La Direzione investigativa antimafia, in un documento del 2001, accerta che dal 1995 al 2000 sono scomparse nei mari del mondo ben 637 navi, di cui 52 nel Mediterraneo. Legambiente, comparando varie fonti, ha contato almeno 88 navi che giacciono nei nostri fondali.

Gli anni Novanta sono anche quelli in cui una società, la Odm, pubblicizza e propone a diversi Paesi la possibilità di smaltire scorie nucleari attraverso dei siluri da sparare nelle profondità marine. La domanda che ci poniamo è se questo piano sia stato o meno effettivamente implementato.

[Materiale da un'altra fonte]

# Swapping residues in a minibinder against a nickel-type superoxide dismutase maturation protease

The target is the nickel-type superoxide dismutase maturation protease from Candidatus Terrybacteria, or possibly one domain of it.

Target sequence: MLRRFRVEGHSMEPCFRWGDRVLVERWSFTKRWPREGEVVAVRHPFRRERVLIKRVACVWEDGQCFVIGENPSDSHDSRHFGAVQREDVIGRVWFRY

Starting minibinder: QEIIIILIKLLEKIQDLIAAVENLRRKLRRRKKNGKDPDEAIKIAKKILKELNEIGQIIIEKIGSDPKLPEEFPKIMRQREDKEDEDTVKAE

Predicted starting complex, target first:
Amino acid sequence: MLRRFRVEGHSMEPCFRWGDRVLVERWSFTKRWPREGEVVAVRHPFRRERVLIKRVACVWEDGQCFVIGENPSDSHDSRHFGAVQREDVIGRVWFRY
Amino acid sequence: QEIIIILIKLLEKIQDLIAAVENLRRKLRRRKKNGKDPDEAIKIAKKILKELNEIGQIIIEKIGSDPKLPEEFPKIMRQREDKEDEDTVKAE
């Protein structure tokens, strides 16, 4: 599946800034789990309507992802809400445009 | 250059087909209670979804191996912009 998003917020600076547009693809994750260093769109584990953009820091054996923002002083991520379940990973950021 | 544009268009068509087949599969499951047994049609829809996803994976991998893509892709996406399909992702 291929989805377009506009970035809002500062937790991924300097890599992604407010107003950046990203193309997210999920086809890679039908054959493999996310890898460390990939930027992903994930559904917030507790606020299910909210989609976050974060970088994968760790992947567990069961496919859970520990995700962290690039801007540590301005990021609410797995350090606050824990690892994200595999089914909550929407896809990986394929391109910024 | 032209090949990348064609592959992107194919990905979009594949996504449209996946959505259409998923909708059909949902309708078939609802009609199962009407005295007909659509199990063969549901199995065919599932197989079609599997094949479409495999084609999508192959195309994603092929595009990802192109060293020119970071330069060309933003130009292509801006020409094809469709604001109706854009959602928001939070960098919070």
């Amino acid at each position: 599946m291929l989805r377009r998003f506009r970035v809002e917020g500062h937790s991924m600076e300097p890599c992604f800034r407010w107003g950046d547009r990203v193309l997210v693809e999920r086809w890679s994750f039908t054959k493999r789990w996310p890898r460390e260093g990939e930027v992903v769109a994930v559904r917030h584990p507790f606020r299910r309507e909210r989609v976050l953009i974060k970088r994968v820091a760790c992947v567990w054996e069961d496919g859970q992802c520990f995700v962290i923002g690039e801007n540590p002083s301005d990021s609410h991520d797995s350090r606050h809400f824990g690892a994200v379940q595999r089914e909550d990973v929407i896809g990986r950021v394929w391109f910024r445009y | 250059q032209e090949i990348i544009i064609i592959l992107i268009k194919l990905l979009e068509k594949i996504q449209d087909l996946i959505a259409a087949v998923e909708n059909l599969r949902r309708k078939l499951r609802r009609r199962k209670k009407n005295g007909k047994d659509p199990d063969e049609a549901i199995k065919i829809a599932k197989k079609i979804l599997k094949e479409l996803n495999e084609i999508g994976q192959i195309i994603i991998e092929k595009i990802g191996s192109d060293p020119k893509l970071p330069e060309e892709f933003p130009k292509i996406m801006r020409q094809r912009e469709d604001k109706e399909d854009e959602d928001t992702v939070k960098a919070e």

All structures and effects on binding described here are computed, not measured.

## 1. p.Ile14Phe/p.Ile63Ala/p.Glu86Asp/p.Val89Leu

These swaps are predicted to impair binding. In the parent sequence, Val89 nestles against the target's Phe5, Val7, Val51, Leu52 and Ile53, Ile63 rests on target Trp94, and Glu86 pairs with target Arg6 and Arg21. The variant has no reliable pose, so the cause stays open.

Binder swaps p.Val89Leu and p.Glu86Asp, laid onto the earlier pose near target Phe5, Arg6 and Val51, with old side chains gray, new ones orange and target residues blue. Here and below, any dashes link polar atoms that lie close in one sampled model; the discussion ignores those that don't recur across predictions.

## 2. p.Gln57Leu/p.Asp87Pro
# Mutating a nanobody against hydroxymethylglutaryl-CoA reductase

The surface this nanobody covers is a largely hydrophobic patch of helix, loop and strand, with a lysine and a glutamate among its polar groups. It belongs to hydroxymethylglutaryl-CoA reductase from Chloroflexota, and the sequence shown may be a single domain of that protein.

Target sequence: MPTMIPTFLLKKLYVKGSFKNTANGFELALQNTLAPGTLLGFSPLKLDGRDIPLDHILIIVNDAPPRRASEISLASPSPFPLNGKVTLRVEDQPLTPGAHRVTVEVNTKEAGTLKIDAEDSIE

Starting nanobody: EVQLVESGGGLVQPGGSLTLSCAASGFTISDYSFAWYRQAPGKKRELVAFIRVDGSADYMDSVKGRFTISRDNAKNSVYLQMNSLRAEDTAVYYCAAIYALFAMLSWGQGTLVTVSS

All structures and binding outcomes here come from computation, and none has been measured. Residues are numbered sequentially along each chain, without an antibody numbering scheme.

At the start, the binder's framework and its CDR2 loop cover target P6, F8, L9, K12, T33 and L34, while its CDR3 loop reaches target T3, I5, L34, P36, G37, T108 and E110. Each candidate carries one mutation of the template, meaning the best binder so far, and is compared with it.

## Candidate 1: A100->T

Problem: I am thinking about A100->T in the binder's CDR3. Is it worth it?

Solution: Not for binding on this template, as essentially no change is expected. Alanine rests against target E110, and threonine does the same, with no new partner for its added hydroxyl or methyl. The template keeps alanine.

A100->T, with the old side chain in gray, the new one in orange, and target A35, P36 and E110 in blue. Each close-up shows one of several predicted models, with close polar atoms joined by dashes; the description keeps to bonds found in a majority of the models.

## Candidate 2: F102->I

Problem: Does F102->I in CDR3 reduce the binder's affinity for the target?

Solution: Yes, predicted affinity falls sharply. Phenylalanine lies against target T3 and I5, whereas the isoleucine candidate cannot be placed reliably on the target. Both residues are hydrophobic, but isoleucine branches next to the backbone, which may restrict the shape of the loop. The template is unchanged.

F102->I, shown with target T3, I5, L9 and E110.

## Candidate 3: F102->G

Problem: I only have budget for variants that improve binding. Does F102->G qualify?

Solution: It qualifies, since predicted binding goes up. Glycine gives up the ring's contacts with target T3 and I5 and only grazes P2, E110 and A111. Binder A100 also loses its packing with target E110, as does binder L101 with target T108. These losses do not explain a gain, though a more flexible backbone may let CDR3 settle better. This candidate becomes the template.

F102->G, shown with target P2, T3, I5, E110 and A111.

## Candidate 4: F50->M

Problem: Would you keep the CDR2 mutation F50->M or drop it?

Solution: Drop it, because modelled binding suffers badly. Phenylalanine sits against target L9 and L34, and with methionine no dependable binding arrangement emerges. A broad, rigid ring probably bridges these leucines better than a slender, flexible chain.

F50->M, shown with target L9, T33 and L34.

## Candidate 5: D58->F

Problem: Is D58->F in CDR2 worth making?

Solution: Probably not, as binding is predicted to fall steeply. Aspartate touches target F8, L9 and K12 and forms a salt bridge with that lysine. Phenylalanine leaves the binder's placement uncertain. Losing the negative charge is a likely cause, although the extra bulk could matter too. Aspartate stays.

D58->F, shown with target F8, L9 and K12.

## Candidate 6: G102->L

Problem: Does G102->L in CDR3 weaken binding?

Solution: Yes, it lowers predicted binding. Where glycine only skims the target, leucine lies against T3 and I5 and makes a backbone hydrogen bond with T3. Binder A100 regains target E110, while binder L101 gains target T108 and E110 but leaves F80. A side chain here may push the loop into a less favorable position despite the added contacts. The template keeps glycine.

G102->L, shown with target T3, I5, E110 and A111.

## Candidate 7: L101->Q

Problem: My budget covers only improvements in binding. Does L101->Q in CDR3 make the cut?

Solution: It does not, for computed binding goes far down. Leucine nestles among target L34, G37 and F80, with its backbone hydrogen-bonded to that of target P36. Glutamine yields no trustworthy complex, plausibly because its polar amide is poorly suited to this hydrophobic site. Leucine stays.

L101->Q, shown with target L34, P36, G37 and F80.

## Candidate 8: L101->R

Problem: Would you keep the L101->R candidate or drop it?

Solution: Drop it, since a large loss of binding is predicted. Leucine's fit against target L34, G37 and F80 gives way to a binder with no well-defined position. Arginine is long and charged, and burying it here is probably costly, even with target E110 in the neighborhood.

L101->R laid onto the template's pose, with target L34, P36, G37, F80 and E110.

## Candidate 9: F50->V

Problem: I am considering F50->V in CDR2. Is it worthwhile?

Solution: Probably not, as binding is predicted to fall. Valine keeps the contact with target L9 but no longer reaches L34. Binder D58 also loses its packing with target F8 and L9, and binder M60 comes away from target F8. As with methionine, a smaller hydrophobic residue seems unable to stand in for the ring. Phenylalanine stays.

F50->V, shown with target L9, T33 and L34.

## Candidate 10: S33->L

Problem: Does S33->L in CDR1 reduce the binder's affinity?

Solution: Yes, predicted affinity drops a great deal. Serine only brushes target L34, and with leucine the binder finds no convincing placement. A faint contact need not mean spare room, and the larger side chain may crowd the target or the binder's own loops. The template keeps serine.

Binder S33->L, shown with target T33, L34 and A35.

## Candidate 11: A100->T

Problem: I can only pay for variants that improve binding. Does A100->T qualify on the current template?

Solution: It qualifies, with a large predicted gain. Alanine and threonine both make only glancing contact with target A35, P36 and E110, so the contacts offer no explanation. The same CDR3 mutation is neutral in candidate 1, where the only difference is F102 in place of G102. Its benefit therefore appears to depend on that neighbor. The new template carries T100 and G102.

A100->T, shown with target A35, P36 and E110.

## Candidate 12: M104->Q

Come è emerso in diverse inchieste, spesso ai traffici di rifiuti si sono intrecciati quelli delle armi: con ogni probabilità, proprio indagando su una di queste piste in Somalia sono stati uccisi nel 1994 la giornalista RAI Ilaria Alpi e l’operatore Miran Hrovatin.

Un'altra morte che si sospetta possa essere legata alle navi affondate nel Mediterraneo è quella avvenuta nel dicembre del 1995 del Capitano di fregata della Marina militare italiana a Reggio Calabria, Natale De Grazia, che indagava proprio su quei misteri nel pool guidato dall'allora sostituto procuratore Francesco Neri. Natale De Grazia aveva pazientemente messo in fila i punti di affondamento di diverse di quelle navi e acquisito le coordinate di alcune di esse, come la Rigel. Ne aveva quindi tracciato le possibili rotte e, verosimilmente, la notte in cui morì – a soli 39 anni – era sulla strada per bloccare la partenza di una motonave, la Latvia, ormeggiata nel “porto delle nebbie” di La Spezia.